現場から

高騰する食材費 調理現場に悲鳴

2025年1月1日

民医連道央事業協同組合 給食事業部
手稲セントラルキッチン 岡 千陽さん

民医連道央事業協同組合 給食事業部
手稲セントラルキッチン 岡 千陽さん

治療に欠かせない入院給食が物価高騰のあおりを受けています

 ウクライナでの戦争や円安などの国際情勢の影響により、2022年頃から物価が高騰しています。セントラルキッチンとして、道央圏の医療機関や介護事業所に1日約5千食の食事を提供している民医連道央事業協同組合給食事業部(道央事業協)でも食材費値上げの影響が直撃し、その対応に苦慮しています。手稲セントラルキッチンの岡千陽さんが報告します。

 

 食材費の高騰は、調理の現場にも深刻な影響が出ています。帝国データバンクによると、2025年も「値上げラッシュ」再燃の見通しと報道されています。


 欠かすことのできない主食「米」の値上げはとくに深刻です。今年4月から、米の価格がかつてないほど高騰しました。秋には品不足になり、新米が流通しても昨年の2倍の価格になっています。米業者は、来年以降も値上げが続くと予測しています。

 高騰している最大の要因は、米の供給量が少なかったことです。政府がおこなってきた「減反政策」により、農家の平均所得が減り続けました。農家は時給にするとわずか10円といわれています。これでは農業を継ぐ人材がいなくなり、需給の安定化は保てません。


 こうした状況によって、毎月の給食材料費は予算の超過が続き、経営を圧迫しています。私たちが作っている入院給食は、医師の指示に基づき、良好な栄養状態を維持・改善することにより、疾病の治療に貢献することを目的に調整しています。

 高齢者施設に提供している食事は、厚生労働省が示している基準に沿って、低栄養状態やフレイル予防を視野に入れて献立を作成しています。そのため食材が値上がりしても、提供する量を減らしたり、高い食材を使用しないといった対応ができません。

 今、委託・直営といった運営形態を問わず、給食部門は赤字で、現場の管理栄養士は経営と給食の質の維持の狭間で大変な苦慮を強いられています。美味しくて栄養のある食事を提供し続けることが限界にきています。

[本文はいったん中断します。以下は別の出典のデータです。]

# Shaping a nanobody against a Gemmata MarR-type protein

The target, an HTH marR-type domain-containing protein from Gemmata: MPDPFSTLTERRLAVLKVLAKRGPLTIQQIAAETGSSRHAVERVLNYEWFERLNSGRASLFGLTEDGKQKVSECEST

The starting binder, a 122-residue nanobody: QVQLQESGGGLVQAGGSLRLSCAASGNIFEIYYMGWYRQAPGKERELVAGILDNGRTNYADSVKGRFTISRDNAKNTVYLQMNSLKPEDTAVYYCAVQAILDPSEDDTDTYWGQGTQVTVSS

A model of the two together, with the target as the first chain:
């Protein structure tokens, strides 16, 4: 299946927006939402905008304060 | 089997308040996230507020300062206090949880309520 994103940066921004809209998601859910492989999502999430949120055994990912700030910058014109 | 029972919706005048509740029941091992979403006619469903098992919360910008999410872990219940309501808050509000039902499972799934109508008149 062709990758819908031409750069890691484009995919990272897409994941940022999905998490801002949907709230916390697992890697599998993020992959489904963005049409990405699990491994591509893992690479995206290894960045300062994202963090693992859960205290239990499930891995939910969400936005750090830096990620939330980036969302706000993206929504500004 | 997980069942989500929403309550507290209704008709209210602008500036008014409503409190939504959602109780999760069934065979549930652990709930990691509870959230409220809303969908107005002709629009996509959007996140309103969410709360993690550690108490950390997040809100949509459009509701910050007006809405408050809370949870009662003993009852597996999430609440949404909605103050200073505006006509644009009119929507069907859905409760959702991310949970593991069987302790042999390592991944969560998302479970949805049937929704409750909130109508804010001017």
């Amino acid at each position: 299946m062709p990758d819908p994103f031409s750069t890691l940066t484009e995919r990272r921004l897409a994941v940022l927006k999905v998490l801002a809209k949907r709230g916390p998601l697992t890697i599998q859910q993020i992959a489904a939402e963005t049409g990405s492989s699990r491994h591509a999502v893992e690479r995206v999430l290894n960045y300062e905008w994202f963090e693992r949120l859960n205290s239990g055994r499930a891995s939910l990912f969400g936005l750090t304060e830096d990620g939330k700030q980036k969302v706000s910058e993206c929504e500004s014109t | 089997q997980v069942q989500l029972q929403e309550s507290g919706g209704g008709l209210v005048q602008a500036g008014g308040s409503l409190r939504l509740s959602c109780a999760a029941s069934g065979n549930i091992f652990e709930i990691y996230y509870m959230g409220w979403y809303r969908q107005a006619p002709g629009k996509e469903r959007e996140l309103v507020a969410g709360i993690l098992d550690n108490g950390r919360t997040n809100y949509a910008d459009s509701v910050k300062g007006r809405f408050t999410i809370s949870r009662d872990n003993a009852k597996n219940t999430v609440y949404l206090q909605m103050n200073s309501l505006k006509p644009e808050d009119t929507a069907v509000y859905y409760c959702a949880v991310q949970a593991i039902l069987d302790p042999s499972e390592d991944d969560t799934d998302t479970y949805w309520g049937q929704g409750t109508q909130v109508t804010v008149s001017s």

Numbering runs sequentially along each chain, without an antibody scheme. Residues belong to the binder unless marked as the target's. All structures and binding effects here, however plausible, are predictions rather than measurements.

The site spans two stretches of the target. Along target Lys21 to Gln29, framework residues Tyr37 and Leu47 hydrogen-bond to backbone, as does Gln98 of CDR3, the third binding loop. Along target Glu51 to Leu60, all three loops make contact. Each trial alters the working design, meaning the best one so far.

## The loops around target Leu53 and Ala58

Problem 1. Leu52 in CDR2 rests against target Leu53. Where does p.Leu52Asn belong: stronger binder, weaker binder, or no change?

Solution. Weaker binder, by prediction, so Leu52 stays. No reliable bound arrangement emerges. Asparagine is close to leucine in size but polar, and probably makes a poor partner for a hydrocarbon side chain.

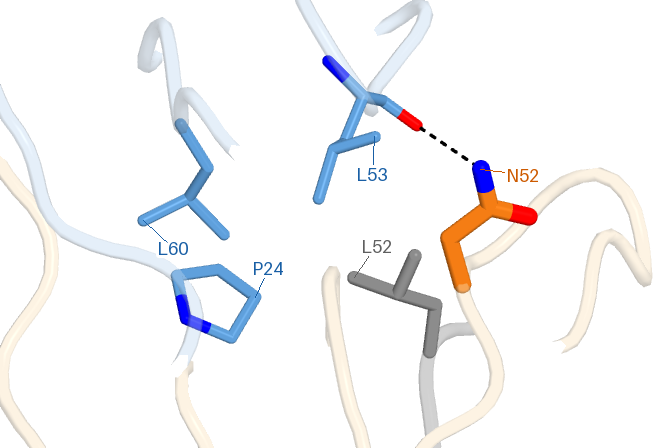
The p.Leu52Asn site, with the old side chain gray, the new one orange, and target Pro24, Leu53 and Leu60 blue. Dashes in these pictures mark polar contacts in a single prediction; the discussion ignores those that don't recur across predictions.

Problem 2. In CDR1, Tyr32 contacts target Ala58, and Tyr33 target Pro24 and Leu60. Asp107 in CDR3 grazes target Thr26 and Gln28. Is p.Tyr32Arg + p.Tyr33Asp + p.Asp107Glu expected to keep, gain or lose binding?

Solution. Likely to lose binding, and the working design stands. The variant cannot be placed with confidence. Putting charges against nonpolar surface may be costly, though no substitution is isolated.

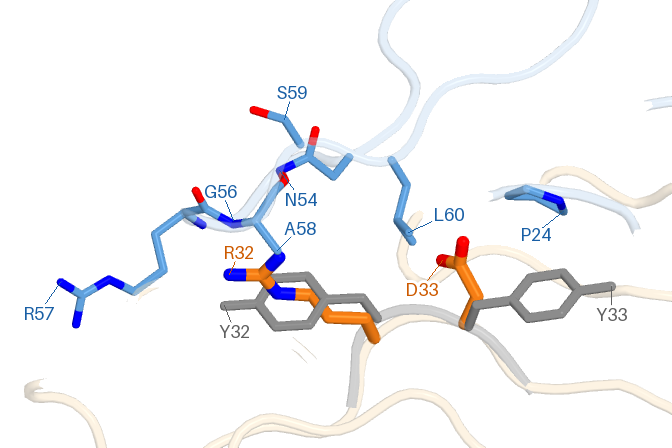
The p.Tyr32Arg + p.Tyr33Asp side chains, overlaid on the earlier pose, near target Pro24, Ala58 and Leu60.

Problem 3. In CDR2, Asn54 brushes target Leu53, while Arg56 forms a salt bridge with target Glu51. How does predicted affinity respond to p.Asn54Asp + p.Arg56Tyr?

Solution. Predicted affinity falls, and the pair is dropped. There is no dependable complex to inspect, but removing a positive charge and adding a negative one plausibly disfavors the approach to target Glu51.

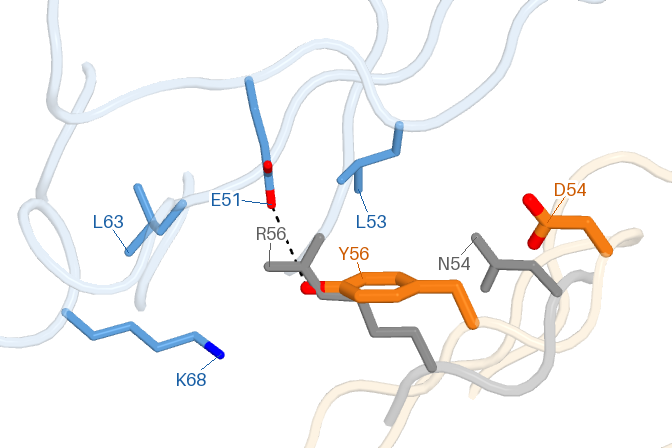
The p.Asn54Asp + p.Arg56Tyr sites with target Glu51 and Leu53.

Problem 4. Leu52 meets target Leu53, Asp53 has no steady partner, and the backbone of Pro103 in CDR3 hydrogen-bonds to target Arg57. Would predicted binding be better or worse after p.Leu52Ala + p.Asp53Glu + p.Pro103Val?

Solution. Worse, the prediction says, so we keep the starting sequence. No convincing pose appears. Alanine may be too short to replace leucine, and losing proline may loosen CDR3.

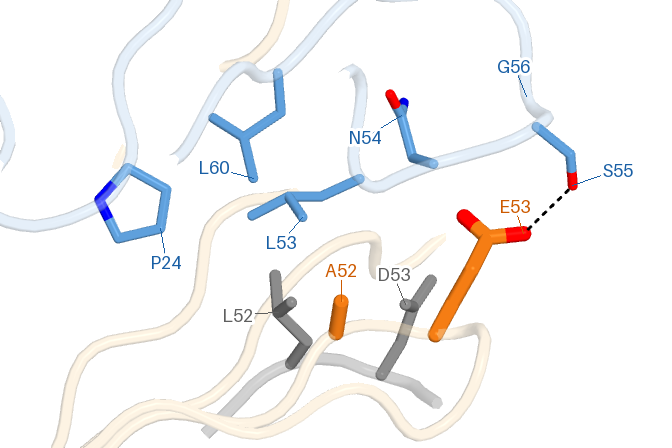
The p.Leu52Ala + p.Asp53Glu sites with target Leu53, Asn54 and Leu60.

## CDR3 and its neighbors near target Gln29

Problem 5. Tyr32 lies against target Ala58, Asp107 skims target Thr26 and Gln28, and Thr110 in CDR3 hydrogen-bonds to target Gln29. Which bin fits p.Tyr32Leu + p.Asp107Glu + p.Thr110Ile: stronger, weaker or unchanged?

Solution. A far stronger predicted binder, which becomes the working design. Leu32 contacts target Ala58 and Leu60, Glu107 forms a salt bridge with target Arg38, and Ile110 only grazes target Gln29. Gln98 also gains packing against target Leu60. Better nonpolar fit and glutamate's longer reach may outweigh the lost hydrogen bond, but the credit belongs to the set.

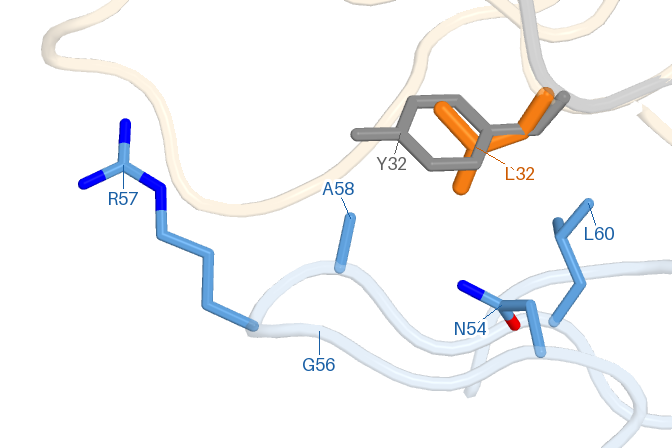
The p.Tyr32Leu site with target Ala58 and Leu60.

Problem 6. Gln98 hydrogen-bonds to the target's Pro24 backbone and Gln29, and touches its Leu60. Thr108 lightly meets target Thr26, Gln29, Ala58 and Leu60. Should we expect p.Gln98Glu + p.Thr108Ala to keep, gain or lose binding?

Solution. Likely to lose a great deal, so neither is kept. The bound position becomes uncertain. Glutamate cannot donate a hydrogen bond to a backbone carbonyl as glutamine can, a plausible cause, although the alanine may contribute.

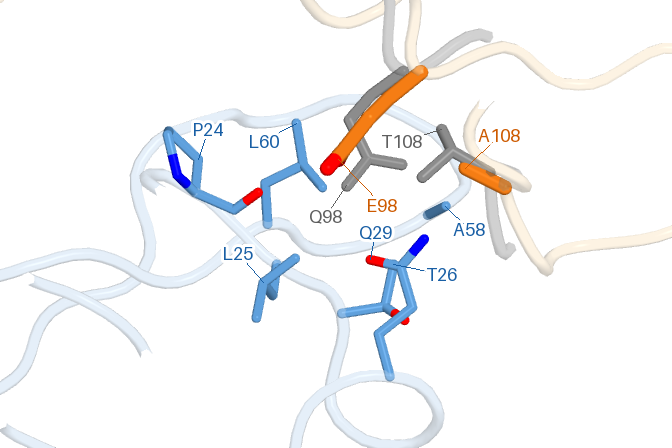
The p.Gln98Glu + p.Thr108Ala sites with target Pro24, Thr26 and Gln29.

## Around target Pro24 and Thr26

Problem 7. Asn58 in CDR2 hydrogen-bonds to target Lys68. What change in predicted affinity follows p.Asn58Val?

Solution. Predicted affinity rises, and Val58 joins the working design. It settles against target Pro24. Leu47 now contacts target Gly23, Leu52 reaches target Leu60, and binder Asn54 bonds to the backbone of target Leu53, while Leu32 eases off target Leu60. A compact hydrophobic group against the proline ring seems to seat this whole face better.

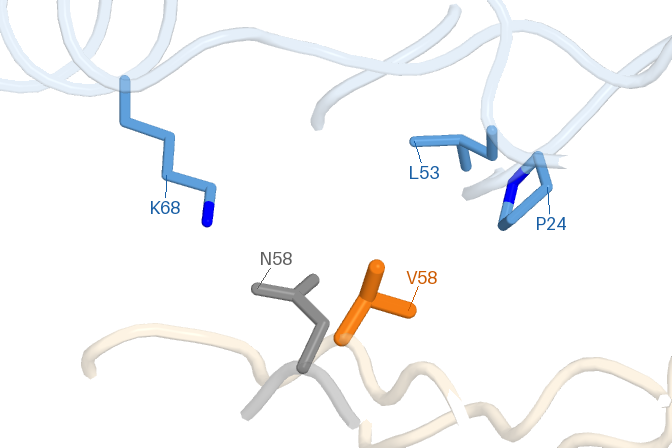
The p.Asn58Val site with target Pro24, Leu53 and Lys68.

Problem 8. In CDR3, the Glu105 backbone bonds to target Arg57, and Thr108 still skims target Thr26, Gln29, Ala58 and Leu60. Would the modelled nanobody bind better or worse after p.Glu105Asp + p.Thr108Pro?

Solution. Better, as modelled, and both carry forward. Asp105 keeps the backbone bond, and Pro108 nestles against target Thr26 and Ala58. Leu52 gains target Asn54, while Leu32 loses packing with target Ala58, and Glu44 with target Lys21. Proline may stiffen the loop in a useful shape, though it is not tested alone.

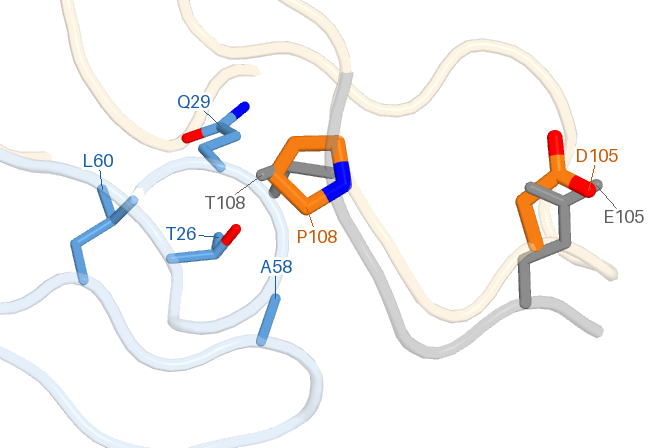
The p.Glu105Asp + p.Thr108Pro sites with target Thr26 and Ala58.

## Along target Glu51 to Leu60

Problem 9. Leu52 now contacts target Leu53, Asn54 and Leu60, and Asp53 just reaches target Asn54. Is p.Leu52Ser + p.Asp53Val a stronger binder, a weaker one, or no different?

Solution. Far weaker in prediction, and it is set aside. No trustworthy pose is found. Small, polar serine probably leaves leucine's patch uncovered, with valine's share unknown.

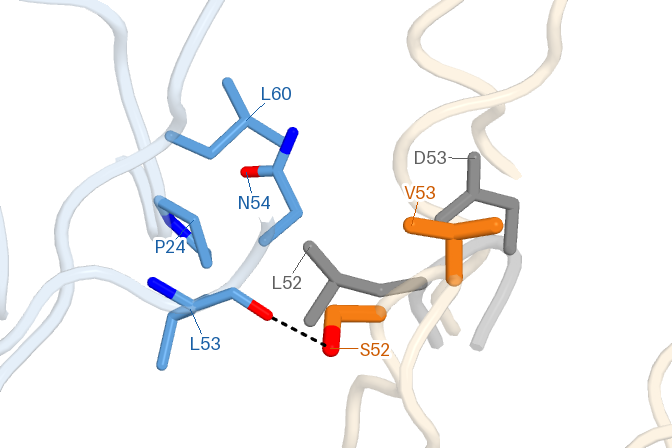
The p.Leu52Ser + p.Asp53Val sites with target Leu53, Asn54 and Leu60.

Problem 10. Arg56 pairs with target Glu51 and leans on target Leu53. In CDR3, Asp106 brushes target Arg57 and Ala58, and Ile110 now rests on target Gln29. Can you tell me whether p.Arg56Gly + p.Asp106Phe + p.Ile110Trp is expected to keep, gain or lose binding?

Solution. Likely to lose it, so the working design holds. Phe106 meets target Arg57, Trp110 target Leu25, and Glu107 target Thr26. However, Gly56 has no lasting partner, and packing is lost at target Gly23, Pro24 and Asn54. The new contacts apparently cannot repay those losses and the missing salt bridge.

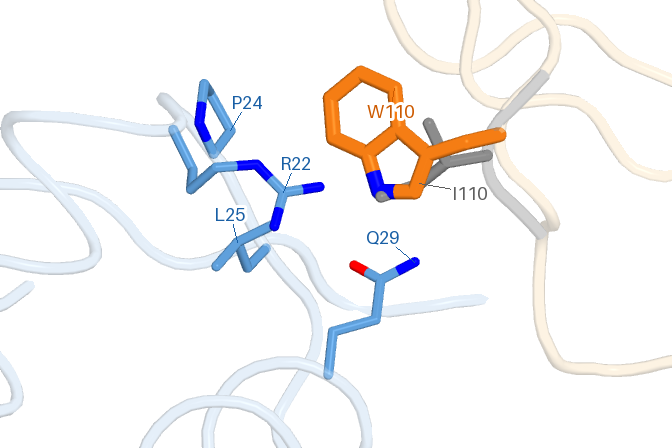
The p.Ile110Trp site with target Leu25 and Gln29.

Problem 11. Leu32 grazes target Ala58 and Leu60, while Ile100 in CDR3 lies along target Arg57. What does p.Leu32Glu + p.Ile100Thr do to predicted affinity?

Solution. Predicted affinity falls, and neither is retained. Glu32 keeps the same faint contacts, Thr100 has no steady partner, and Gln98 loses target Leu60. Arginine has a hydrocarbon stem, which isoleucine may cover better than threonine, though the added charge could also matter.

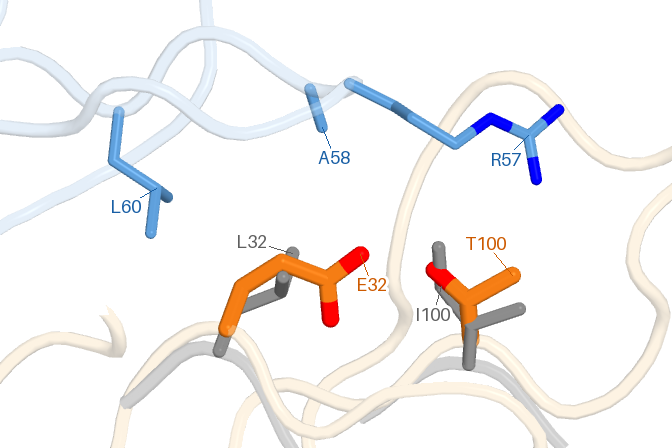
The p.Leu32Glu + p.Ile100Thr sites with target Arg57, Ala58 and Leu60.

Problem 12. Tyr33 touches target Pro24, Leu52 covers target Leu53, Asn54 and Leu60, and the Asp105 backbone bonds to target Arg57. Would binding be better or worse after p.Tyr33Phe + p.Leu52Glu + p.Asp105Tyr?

 値上げ分の食材費を、病院・介護事業所に転嫁できるかといえば、そうもいきません。病院が診療報酬で受け取る入院時食事療養費は1449年から30年間も据え置かれています。給食提供単価を上げれば病院・介護事業所の経営悪化につながります。


 こうした中、私たちは2022年と2023年に「物価高騰に対し、30年間据え置かれている食事療養費の引き上げを患者の負担なしに国に求める」要望書を北海道知事に提出し、道と交渉しています。

 さらに、日本病院会や日本医療法人協会などと一緒に日本栄養士会・日本医療福祉セントラルキッチン協会として賛同し、『病院給食の質を維持するため入院時食事療養費を適正な額に改正するよう政府に求めます』とポスターを掲示し、厚生労働省にも要望書を提出するなど、幅広い団体と運動を広げています。

 国は昨年の6月から、入院時の食事療養の患者負担を一食につき30円引き上げました。しかし、国の負担は据え置かれ、国民だけに負担を押し付けるものです。


 財源不足を理由に国民に負担を押し付けておきながら、2024年度の軍事費は過去最高の8兆9千億円となっています。私たち給食事業部は、幅広い団体や共同組織のみなさんと協力しながら、安心・安全な食事を患者・利用者さんの負担ではなく、「国の責任」で果たさせるとりくみをすすめていきます。国の農業政策にも注目し、全日本民医連とともに、国や自治体へ向けての要求運動などにもとりくむことにしています。